A legendary warrior, perhaps, but Sigurd had been tempered by dverg cruelty and Tiwaz’s instruction. Sigurd liked his chances. And if he won, he’d have Troels’s oath of servitude and send Hring limping back to Sviarland.
Troels was no more than Hjorvard’s upstart thegn, but by allying himself with Hring he’d given the foreign king an excuse to try to extend his kingdom into Rijnland. And Sigurd had no intention of paying tribute to anyone, least of all a foreigner.
On reaching the island, Sigurd trudged through the snow, up the small slope, until he reached a narrow plateau. Large rocks jutted up from the snows, breaking up an otherwise even landscape the size of a king’s hall.
A wind from the north whipped against Sigurd’s face and tugged at his cloak. A bitter evening indeed. Sigurd wedged the torch in the snow then rubbed his hands together before it, trying to get the blood flowing once more. A little numbness in his fingers might cost him his life this day.
Against a man whom men called so fast he was said to have eight arms, Sigurd could afford no disadvantage.
“They say the last Volsung is a warrior worthy of the name.” The voice came from the tree line, deep and somehow too at ease with the coming night.
Sigurd lifted his gaze to see a cloaked figure drifting toward him, seeming hardly impeded by the snow. The man was tall and covered in scraggly blond hair, with a thick messy beard. A pair of sword hilts stuck up from behind his shoulders.

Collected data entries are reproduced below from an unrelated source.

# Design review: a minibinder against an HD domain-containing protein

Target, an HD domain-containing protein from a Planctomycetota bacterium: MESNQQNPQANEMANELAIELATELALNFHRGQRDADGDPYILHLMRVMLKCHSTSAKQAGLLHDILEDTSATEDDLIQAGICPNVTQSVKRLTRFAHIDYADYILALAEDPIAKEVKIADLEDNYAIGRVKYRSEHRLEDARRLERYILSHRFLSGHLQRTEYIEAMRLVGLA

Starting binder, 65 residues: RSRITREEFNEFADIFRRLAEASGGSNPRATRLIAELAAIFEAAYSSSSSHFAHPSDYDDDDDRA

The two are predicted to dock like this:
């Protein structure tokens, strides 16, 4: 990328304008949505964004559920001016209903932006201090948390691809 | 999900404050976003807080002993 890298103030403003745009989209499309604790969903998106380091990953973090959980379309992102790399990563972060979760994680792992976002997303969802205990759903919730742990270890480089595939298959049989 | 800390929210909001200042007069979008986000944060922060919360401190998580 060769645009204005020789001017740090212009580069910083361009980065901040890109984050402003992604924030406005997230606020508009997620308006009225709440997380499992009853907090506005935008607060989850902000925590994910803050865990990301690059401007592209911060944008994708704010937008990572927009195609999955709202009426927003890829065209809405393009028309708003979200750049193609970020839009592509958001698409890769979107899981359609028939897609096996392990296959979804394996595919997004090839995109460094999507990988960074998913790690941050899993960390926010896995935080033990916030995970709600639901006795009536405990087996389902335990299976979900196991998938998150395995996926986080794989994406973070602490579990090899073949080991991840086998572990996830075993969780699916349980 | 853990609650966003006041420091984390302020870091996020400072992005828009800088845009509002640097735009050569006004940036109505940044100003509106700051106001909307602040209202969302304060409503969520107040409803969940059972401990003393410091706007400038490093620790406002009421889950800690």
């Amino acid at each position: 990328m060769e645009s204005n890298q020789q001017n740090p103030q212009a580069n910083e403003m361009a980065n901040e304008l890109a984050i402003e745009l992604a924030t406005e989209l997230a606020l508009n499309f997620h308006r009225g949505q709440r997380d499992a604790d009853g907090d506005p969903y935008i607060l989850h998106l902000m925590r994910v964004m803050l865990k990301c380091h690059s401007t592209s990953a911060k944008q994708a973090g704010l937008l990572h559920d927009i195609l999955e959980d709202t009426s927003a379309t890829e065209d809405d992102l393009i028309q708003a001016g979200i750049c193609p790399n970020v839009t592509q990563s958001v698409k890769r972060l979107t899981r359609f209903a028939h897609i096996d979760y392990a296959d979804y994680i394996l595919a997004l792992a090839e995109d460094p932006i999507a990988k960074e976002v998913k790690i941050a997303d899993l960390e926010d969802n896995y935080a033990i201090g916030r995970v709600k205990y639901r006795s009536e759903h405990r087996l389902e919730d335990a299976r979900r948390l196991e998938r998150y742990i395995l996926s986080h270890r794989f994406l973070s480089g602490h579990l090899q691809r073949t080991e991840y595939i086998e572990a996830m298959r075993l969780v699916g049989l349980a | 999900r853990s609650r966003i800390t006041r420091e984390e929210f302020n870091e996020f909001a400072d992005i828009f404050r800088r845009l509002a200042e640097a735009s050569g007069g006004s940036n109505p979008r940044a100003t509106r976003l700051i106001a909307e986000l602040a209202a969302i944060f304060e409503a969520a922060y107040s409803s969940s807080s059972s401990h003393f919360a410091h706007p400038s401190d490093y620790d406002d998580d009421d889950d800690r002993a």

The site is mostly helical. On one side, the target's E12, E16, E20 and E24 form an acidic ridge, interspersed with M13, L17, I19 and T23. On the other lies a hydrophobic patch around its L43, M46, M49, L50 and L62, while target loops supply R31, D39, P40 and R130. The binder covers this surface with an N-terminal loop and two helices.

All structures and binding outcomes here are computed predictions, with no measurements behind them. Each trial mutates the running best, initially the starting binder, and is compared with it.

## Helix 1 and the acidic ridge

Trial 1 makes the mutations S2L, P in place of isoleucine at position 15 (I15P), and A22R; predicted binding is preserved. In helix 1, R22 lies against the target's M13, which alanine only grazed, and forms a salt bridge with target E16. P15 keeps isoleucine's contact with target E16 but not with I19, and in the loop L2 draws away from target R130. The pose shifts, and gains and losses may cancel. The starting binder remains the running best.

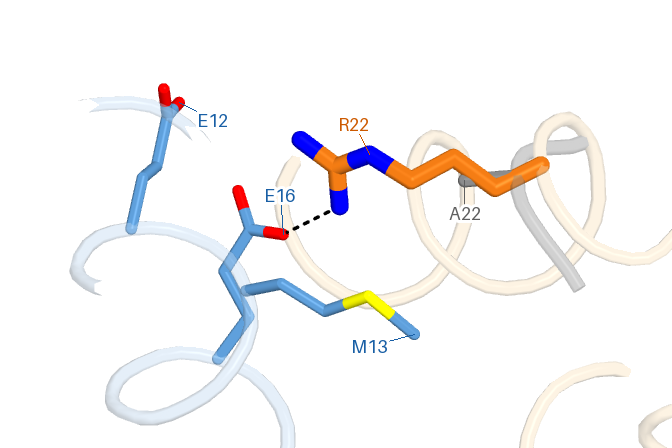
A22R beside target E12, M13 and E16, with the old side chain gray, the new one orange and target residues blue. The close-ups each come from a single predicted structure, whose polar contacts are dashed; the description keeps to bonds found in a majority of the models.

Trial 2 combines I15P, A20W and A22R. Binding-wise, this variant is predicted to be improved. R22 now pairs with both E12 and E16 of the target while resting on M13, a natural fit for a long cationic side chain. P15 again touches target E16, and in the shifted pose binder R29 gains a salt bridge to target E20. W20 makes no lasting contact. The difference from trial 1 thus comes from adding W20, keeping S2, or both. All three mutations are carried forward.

“Starkad Eightarms,” Sigurd said. “You are a legend for your prowess. Praise from you a man can be proud of.”r />
Eightarms favored him with a tight smile that didn’t reach his eyes. In fact, something fell seemed to lurk behind those orbs, a darkness that seemed to shimmer in his pupils. “In truth, I didn’t really wish for this. I’d hate to kill a man like you, with such potential. My employer rather insisted, though.”
Sigurd rose, slipping Gramr free of her sheath and taking up his shield. Had he known Hring would send Eightarms, he might not have made the challenge … maybe. On the other hand, the surest route to victory was through boldness. Through the utter refusal to bow to the whims of other men or give in to that which they called impossible.

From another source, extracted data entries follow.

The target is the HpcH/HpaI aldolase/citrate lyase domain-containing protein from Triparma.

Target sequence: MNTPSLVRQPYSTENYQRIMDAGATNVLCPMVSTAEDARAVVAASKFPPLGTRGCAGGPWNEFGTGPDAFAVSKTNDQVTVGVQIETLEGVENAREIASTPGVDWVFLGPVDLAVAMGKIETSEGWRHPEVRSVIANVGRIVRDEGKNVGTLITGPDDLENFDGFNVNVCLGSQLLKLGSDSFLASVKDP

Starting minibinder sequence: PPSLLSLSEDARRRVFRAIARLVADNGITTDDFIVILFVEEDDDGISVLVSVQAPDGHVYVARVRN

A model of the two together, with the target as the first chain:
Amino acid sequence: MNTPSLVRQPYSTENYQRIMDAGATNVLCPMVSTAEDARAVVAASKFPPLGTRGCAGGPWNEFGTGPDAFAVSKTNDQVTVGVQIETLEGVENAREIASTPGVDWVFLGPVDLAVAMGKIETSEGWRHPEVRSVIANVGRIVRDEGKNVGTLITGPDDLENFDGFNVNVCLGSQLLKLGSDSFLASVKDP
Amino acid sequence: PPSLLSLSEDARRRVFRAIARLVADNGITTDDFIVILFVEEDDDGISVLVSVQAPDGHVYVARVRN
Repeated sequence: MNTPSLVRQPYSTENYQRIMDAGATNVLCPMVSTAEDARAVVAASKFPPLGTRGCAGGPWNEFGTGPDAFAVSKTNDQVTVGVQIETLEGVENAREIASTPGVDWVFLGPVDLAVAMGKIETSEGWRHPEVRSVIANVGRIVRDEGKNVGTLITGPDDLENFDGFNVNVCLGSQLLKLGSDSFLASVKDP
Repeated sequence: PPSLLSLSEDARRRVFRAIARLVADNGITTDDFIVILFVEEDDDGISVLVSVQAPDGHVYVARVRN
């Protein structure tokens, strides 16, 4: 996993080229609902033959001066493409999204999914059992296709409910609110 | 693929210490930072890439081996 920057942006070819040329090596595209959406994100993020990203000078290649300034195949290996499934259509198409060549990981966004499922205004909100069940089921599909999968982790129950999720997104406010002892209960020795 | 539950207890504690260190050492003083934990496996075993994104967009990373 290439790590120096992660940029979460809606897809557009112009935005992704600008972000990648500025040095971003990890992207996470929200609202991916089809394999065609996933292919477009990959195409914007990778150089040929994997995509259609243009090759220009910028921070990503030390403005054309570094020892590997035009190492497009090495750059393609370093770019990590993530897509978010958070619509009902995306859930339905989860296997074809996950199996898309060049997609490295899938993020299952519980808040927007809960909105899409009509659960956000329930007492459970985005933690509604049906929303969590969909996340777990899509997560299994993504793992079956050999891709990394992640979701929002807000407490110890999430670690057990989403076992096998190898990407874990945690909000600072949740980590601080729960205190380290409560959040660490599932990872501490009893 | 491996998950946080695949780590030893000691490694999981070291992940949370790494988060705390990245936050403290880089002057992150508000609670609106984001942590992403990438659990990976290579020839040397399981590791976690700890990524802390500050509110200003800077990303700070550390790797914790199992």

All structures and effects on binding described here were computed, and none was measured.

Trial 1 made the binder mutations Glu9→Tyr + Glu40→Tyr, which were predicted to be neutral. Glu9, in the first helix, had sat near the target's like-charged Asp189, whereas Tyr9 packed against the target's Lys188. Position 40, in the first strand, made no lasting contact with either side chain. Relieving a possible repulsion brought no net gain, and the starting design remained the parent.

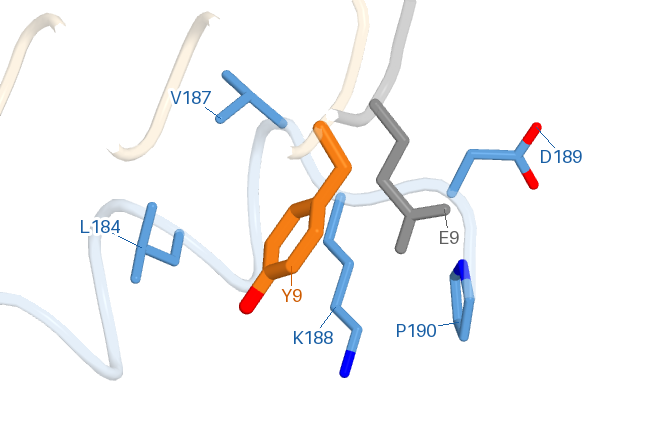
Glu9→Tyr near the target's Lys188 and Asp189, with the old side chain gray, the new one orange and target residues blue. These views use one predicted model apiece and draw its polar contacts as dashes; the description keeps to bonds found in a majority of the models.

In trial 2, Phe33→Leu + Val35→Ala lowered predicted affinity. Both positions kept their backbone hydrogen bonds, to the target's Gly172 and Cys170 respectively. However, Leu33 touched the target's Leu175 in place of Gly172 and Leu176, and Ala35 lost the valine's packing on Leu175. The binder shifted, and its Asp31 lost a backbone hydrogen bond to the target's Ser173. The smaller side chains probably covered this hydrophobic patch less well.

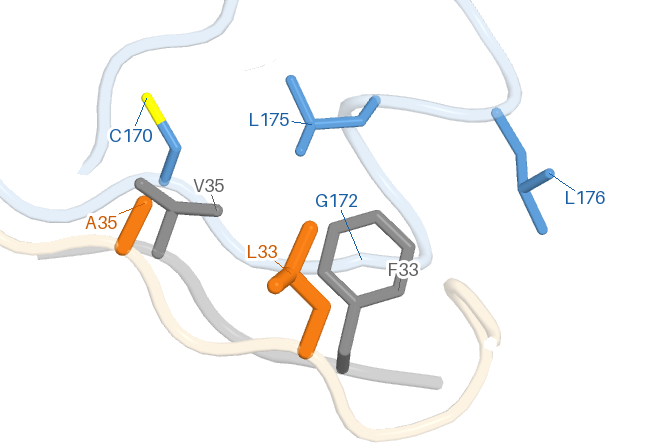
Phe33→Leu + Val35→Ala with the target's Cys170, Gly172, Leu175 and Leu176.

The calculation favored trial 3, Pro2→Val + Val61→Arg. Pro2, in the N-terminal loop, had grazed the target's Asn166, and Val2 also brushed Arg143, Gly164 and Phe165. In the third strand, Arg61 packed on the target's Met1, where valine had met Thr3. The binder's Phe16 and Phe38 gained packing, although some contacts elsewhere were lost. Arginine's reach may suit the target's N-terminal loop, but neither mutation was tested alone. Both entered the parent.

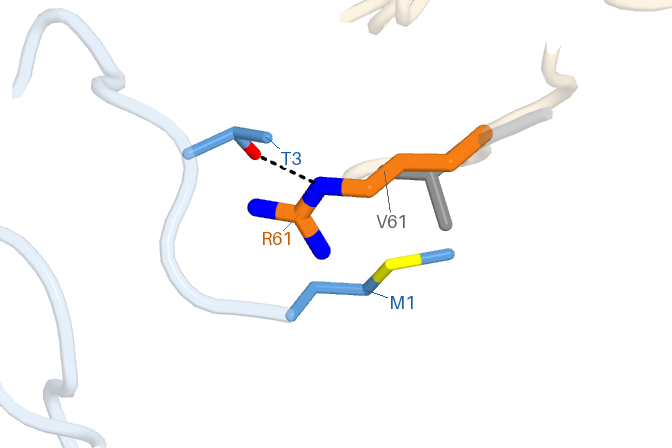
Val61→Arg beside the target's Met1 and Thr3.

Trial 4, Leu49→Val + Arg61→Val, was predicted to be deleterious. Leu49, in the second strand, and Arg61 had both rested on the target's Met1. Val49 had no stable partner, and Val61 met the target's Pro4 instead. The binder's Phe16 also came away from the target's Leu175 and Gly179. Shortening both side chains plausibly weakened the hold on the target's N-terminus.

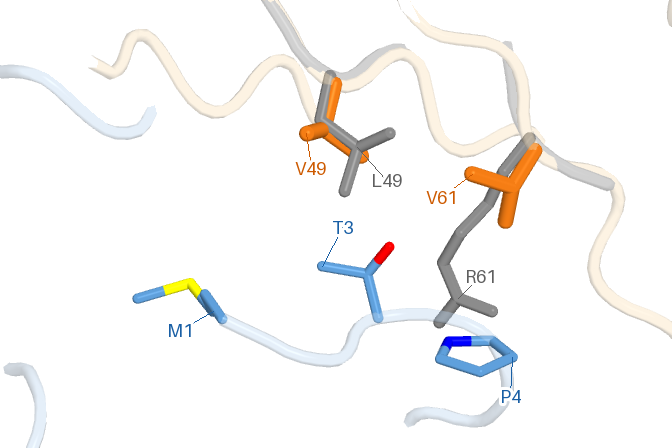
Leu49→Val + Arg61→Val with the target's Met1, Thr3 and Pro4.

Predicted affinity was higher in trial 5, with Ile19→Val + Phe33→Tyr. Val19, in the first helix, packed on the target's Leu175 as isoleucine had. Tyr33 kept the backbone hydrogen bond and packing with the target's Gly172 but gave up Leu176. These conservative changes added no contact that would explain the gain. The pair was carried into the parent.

Eightarms drew his own blades. One of them gleamed fell in the fading light. A runeblade.
And from the look on the man’s face, he’d recognized Gramr as a weapon of a similar kind.
The foreign warrior began circling Sigurd, much like a wolf, waiting to lunge. Sigurd turned with him but otherwise held very still. If Eightarms wanted to play the wolf, Sigurd could play the bear. He had strength and power, both.

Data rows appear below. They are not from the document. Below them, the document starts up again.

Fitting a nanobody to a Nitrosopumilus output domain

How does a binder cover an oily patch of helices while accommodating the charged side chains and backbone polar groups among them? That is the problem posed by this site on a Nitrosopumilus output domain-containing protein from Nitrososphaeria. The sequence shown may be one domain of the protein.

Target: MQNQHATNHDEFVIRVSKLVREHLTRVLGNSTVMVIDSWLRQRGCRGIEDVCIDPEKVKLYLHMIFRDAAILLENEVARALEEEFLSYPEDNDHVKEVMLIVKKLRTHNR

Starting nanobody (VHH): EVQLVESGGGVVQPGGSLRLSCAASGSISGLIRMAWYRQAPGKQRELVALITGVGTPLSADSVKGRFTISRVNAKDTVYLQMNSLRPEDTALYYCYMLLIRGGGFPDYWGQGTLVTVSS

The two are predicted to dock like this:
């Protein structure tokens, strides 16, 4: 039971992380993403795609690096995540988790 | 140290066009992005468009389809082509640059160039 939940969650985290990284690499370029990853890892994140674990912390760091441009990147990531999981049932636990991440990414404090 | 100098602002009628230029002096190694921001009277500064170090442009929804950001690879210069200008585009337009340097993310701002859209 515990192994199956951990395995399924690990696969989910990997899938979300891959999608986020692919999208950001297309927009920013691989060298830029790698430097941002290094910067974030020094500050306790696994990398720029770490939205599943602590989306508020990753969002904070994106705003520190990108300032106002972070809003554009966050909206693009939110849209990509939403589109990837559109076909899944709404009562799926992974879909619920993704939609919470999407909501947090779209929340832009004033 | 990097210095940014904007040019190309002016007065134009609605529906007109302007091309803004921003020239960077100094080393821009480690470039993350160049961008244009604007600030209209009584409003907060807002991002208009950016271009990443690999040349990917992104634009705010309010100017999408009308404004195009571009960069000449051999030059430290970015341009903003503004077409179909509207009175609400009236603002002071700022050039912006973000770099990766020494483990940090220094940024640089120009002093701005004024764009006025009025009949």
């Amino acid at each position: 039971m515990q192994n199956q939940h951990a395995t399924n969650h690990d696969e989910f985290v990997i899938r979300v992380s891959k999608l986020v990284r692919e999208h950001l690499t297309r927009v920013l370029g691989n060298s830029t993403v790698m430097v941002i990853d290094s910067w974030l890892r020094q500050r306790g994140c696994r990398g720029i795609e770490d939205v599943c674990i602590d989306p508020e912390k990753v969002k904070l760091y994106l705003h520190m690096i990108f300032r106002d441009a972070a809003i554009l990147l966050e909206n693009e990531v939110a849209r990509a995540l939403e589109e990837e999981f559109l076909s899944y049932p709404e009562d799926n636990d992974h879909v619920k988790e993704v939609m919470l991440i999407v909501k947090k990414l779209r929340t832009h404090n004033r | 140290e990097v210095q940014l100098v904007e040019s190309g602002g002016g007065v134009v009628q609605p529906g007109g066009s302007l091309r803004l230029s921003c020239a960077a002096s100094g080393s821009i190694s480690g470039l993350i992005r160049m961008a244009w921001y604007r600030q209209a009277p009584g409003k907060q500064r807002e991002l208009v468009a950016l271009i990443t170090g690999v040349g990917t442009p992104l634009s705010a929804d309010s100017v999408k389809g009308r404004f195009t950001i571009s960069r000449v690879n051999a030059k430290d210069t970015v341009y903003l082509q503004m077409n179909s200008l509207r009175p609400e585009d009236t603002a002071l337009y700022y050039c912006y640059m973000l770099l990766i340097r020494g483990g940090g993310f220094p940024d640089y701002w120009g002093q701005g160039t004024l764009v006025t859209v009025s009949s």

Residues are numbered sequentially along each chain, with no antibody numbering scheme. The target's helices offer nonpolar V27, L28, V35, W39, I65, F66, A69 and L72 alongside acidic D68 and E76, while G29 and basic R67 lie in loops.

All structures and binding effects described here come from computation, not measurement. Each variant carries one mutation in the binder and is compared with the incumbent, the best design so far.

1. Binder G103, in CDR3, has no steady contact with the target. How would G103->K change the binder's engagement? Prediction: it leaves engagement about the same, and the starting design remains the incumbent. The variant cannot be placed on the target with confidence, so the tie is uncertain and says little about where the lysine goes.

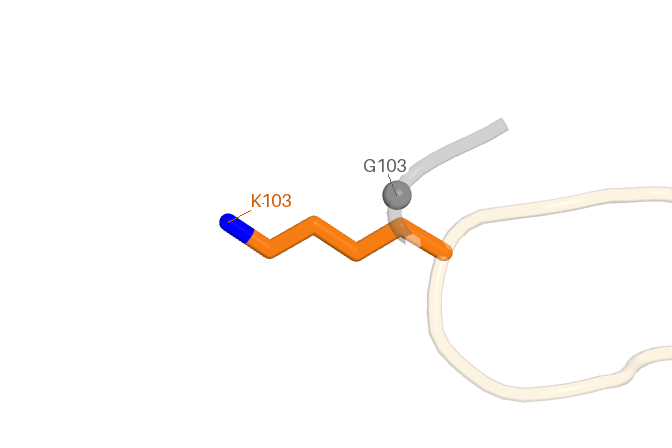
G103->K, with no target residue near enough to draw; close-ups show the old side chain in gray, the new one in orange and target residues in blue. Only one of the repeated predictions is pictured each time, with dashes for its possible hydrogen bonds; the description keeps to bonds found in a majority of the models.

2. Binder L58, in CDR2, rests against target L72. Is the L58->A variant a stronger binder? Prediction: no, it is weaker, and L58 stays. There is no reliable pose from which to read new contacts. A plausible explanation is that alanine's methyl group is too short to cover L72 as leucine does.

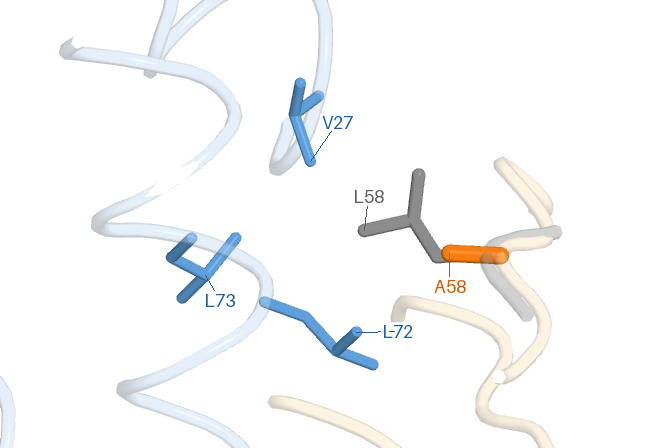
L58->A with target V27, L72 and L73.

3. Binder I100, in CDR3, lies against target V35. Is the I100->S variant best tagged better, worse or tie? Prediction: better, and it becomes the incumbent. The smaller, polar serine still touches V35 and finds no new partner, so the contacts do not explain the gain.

Without warning, Eightarms charged in, one sword going high, the other low.
Sigurd fell back, catching a blade with his shield and ducking the other one. He swung in counter, but Eightarms got his high blade back around with startling speed. The man moved like a winter wind, blades whistling with such grace and momentum Sigurd could barely keep up.
The setting sun was in Sigurd’s face and, try as he might, Eightarms wasn’t letting him guide the fight around. Indeed, it was all Sigurd could do to keep the mercenary from lopping his head off. Sigurd feinted with Gramr, intending to catch the man in the face with his shield. Eightarms barely reacted to the feint, instead, swiping his own runeblade up Sigurd’s side.
It took a breath for the pain to catch him. Then it hit him like a white-hot brand. That sword had cut through mail, gambeson, and flesh deep enough to scratch a rib. Sigurd gasped in pain, falling back and swinging his shield wildly in a desperate attempt to buy space between himself and Eightarms.